Di sisi fiskal, dalam jangka pendek, S&P memperkirakan pemerintah akan mempertahankan kebijakan fiskal yang ekspansif untuk mendorong pemulihan ekonomi. Imbasnya, defisit fiskal akan lebih tinggi dibandingkan rata-rata historisnya.

S&P memandang dukungan fiskal masih dibutuhkan untuk mitigasi dampak pandemi dan mendukung pemulihan ekonomi. Selanjutnya, S&P memperkirakan bahwa Pemerintah akan secara bertahap mengembalikan kebijakan fiskal ke arah yang lebih prudent," terang Direktur Eksekutif Kepala Departemen Komunikasi BI Erwin Haryono dalam keterangan yang sama.

Selain itu, S&P juga mencatat peran BI dalam mendukung pertumbuhan ekonomi dan meredakan guncangan ekonomi dan keuangan.
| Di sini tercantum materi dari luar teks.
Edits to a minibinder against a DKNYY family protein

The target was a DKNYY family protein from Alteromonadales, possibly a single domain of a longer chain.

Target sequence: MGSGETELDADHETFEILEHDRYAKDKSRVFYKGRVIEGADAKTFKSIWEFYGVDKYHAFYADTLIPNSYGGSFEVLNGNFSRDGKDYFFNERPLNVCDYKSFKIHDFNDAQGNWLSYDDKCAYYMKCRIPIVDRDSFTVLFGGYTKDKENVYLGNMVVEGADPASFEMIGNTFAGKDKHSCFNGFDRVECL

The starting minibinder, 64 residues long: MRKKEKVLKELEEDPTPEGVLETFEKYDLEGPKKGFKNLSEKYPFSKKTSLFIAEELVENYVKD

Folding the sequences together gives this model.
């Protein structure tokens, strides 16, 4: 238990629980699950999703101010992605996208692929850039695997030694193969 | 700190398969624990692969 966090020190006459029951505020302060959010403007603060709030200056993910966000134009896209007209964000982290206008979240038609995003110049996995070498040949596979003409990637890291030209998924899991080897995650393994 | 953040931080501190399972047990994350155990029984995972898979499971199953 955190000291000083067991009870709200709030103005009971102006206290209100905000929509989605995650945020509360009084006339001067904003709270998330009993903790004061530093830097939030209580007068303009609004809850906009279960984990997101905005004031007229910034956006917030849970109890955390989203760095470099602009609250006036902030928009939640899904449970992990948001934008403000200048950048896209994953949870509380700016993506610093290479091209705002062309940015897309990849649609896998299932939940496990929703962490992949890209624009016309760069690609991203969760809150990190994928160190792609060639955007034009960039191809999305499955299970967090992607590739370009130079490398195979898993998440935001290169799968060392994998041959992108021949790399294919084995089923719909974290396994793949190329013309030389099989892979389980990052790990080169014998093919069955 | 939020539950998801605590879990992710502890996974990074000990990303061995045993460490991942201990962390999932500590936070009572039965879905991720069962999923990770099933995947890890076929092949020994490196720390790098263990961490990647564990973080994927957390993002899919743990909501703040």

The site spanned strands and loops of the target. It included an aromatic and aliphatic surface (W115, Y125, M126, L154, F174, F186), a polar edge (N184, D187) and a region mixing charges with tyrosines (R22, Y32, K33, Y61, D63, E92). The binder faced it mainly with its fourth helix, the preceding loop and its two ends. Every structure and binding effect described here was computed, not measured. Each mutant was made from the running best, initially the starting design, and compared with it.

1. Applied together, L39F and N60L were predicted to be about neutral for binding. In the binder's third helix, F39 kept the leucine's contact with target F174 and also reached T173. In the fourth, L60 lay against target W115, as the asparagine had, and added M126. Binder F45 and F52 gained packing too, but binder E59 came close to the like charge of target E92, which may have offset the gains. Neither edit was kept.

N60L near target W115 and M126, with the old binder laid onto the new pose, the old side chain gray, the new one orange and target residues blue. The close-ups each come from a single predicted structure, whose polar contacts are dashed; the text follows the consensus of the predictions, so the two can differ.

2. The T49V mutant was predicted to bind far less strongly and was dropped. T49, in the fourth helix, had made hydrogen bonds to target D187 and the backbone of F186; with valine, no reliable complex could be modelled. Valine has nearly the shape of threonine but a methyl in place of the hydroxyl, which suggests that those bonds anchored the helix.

Langkah bank sentral untuk membeli surat berharga pemerintah di pasar primer sebagai last resort, dapat membantu mengelola kebutuhan pendanaan dan menurunkann beban bunga pemerintah ketika pasar keuangan sedang mengalami tekanan.

"S&P memandang langkah ini tidak terindikasi memberikan dampak signifikan terhadap inflasi dan imbal hasil obligasi," ujar Erwin.
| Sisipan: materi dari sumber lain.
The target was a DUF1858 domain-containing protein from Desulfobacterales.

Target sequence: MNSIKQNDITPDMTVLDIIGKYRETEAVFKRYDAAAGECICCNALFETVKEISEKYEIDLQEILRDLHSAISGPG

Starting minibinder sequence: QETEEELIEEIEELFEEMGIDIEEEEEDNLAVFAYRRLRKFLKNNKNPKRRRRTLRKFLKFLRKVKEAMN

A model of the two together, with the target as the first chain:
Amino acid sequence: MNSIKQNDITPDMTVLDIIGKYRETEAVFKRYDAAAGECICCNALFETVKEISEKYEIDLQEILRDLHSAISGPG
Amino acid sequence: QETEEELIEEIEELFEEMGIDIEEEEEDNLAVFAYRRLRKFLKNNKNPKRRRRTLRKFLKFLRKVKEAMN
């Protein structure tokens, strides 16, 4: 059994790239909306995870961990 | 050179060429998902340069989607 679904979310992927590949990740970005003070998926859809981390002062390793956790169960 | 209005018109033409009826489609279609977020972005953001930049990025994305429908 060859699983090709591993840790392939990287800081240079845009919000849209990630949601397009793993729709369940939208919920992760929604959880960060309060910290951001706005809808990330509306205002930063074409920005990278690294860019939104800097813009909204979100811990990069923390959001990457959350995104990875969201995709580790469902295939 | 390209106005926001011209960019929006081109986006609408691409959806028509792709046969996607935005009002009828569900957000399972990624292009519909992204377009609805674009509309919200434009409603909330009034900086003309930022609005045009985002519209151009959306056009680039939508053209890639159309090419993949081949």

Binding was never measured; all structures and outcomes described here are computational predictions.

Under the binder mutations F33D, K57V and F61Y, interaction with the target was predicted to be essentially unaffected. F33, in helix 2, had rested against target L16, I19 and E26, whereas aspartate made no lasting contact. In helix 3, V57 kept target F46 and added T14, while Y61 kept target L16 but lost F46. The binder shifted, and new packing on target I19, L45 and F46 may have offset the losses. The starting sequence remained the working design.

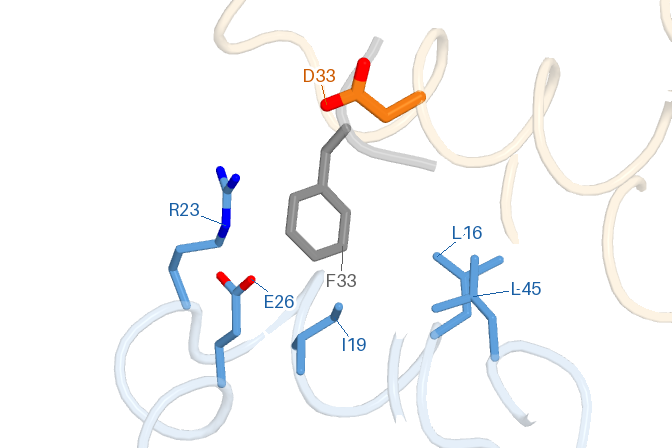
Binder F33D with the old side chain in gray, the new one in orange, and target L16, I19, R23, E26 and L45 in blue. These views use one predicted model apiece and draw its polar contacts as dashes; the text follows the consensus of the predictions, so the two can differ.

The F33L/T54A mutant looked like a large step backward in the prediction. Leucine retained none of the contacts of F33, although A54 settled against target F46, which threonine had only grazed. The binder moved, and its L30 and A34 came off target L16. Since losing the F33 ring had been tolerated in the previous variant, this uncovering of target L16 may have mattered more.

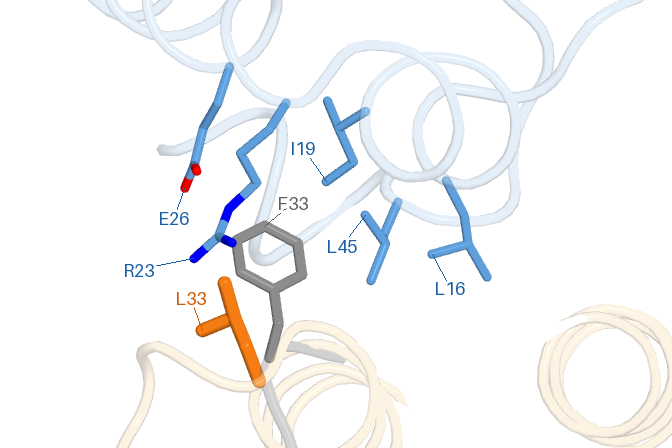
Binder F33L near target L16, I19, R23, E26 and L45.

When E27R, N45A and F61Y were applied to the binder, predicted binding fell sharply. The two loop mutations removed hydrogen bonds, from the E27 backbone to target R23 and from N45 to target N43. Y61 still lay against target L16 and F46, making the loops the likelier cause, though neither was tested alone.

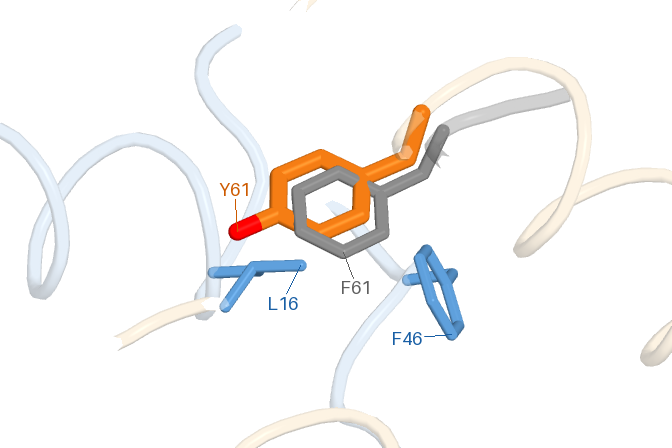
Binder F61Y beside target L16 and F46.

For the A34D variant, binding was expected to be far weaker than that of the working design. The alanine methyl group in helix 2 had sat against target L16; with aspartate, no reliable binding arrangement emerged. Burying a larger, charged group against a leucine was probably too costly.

Dalam keterangan resmi terpisah, Kepala Biro Komunikasi dan Layanan Informasi Kementerian Keuangan Rahayu Puspasari menilai keputusan lembaga pemeringkat mempertahankan peringkat kredit Indonesia merupakan pengakuan atas stabilitas makroekonomi dan prospek jangka menengah Indonesia yang tetap terjaga di tengah pandemi.
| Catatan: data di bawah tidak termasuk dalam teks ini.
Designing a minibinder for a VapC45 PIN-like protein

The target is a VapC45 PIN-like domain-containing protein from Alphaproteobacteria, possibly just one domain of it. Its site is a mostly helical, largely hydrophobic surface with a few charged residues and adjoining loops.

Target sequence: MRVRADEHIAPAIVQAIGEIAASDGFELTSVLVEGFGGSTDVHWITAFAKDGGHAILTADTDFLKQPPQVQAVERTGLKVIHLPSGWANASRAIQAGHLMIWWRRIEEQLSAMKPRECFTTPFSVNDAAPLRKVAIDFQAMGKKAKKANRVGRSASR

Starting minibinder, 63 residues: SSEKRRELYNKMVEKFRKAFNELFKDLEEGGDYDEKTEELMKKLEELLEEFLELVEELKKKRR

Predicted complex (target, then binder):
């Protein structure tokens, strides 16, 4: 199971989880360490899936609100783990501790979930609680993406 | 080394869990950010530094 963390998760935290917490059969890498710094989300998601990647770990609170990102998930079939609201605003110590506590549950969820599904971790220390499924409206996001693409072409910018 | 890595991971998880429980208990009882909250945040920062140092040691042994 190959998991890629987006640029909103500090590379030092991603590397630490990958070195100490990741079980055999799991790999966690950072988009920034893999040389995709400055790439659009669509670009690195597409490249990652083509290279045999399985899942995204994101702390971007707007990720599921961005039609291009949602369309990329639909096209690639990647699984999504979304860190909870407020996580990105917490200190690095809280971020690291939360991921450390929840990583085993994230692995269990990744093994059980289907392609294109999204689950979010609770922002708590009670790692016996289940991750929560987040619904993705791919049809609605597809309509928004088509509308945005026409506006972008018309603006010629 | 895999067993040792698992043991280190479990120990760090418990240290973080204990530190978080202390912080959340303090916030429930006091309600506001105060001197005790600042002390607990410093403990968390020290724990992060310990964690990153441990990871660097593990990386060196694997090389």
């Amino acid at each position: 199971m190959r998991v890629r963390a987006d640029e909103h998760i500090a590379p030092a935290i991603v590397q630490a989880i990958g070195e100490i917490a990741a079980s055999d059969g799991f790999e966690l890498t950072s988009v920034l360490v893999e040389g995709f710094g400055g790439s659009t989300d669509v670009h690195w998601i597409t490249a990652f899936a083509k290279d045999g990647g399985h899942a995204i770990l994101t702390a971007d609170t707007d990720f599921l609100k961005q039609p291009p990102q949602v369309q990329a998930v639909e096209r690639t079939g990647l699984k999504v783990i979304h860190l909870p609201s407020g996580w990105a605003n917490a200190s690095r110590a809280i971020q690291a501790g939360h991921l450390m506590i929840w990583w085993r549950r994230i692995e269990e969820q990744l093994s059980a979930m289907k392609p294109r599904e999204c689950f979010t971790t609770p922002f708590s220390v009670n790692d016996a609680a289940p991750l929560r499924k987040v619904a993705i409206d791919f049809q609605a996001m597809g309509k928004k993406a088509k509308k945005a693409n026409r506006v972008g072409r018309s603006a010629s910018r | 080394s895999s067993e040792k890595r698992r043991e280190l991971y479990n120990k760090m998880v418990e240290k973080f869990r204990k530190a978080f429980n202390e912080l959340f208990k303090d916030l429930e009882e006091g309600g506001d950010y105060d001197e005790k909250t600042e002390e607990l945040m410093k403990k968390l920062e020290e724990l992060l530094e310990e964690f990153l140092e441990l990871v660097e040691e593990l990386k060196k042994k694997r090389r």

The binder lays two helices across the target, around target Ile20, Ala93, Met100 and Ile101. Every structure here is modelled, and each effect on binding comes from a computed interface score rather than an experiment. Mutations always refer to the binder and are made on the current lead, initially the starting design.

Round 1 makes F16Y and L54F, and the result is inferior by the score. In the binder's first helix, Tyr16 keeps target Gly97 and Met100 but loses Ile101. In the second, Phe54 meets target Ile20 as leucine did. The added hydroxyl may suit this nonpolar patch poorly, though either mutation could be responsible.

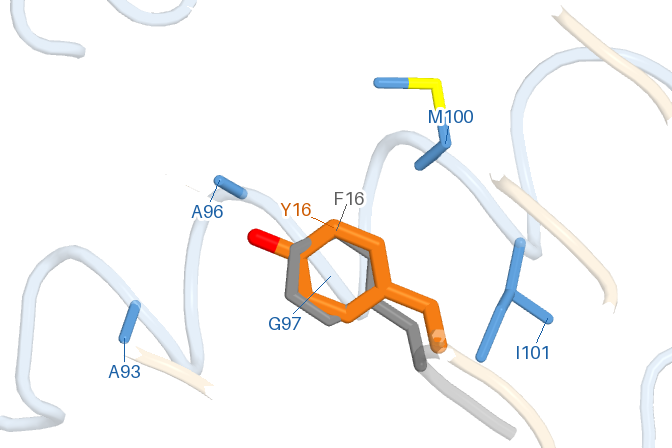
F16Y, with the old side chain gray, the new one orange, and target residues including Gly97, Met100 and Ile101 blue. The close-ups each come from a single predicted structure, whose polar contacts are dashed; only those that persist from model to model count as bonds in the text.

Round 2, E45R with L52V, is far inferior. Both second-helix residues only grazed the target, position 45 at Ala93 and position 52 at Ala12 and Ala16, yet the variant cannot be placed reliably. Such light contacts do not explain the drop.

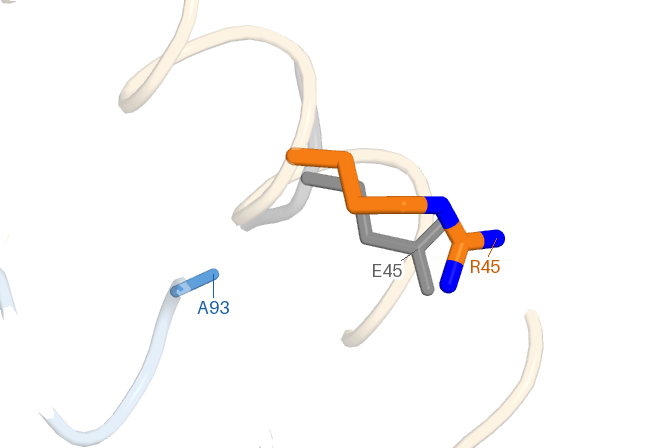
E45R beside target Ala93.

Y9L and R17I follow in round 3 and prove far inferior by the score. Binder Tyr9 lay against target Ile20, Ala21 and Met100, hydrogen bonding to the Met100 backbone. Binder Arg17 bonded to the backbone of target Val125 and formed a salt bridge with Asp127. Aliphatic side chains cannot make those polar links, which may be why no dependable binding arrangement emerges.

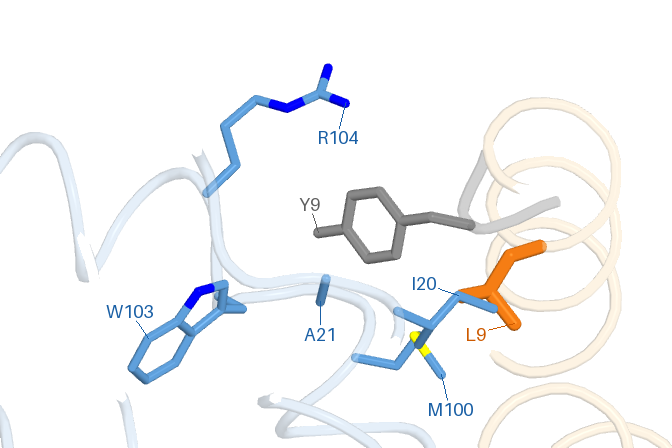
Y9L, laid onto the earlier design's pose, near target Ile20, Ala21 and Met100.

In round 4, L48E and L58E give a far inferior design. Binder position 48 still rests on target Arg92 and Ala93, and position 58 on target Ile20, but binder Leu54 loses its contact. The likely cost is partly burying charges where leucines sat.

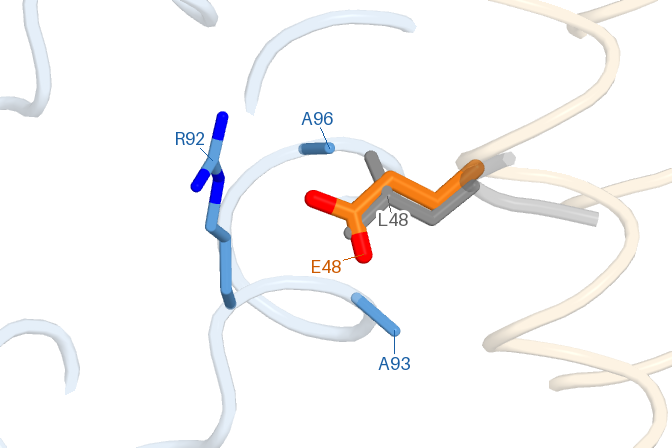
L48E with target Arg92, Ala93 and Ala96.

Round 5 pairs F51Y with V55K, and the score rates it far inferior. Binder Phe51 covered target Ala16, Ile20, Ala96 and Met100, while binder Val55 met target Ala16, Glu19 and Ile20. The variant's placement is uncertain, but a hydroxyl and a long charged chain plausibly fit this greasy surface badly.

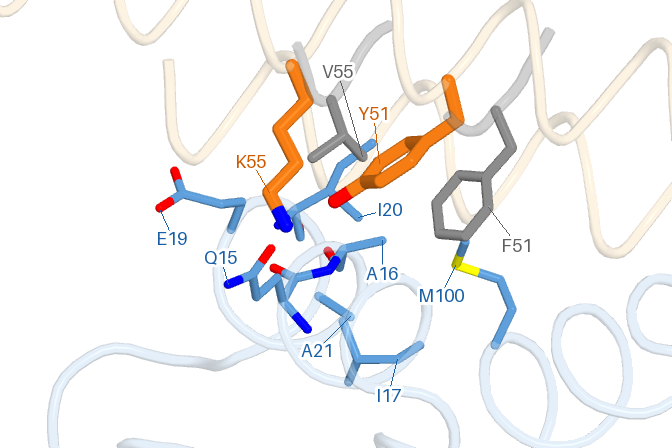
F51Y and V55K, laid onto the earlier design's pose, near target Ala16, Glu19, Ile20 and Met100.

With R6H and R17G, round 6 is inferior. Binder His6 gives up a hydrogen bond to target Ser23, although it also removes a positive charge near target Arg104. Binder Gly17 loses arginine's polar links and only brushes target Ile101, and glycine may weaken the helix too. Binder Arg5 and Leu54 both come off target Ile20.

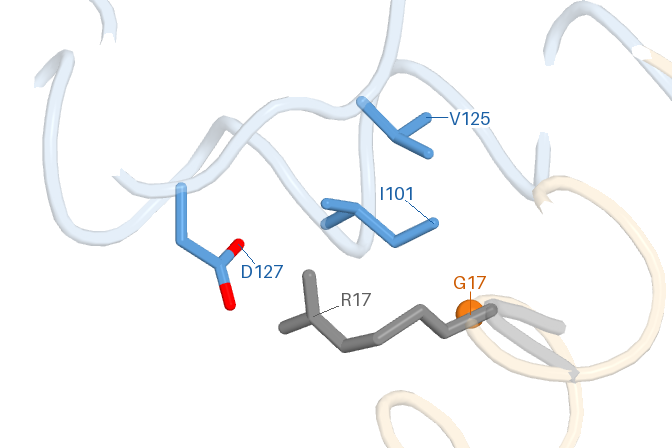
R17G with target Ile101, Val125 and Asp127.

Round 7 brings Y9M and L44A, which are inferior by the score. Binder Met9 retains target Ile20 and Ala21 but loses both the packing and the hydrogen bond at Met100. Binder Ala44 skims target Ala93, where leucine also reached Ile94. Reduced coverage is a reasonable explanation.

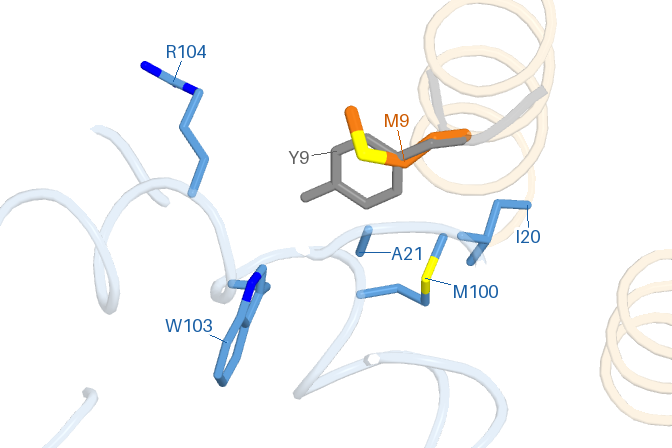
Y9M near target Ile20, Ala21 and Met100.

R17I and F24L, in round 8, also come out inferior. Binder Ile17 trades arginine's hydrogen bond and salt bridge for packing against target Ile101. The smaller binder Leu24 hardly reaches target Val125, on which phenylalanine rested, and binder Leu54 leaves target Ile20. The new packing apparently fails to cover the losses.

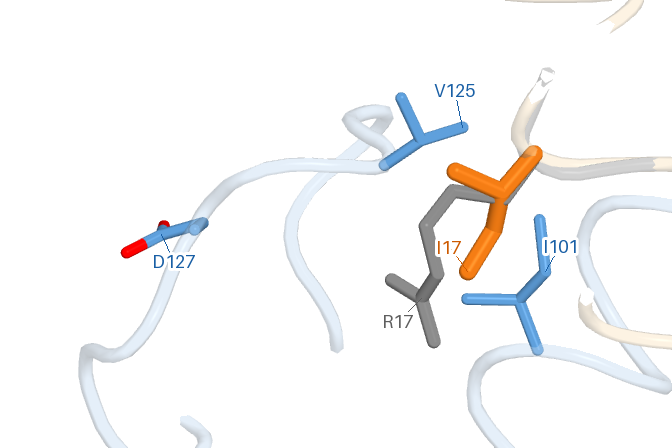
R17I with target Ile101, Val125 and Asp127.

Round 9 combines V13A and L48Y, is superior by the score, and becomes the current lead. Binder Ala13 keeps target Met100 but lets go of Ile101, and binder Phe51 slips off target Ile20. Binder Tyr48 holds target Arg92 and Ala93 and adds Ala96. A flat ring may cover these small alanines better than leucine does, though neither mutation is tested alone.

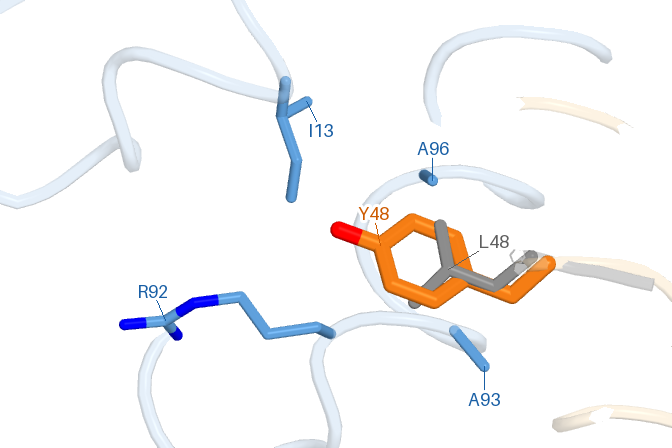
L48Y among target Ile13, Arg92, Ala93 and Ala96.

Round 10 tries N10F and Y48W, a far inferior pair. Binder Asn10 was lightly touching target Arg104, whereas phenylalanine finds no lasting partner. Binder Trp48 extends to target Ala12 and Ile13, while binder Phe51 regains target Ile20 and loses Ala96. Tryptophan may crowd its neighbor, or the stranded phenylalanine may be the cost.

"Hal ini tentunya dapat tercipta melalui dukungan kredibilitas kebijakan dan sinergi bauran kebijakan yang tetap kuat antara pemerintah, otoritas moneter dan otoritas sistem keuangan," kata Rahayu.

Sebagai informasi, S&P sebelumnya mempertahankan Sovereign Credit Rating Indonesia pada BBB dan merevisi outlook dari stabil menjadi negatif pada 17 April 2020.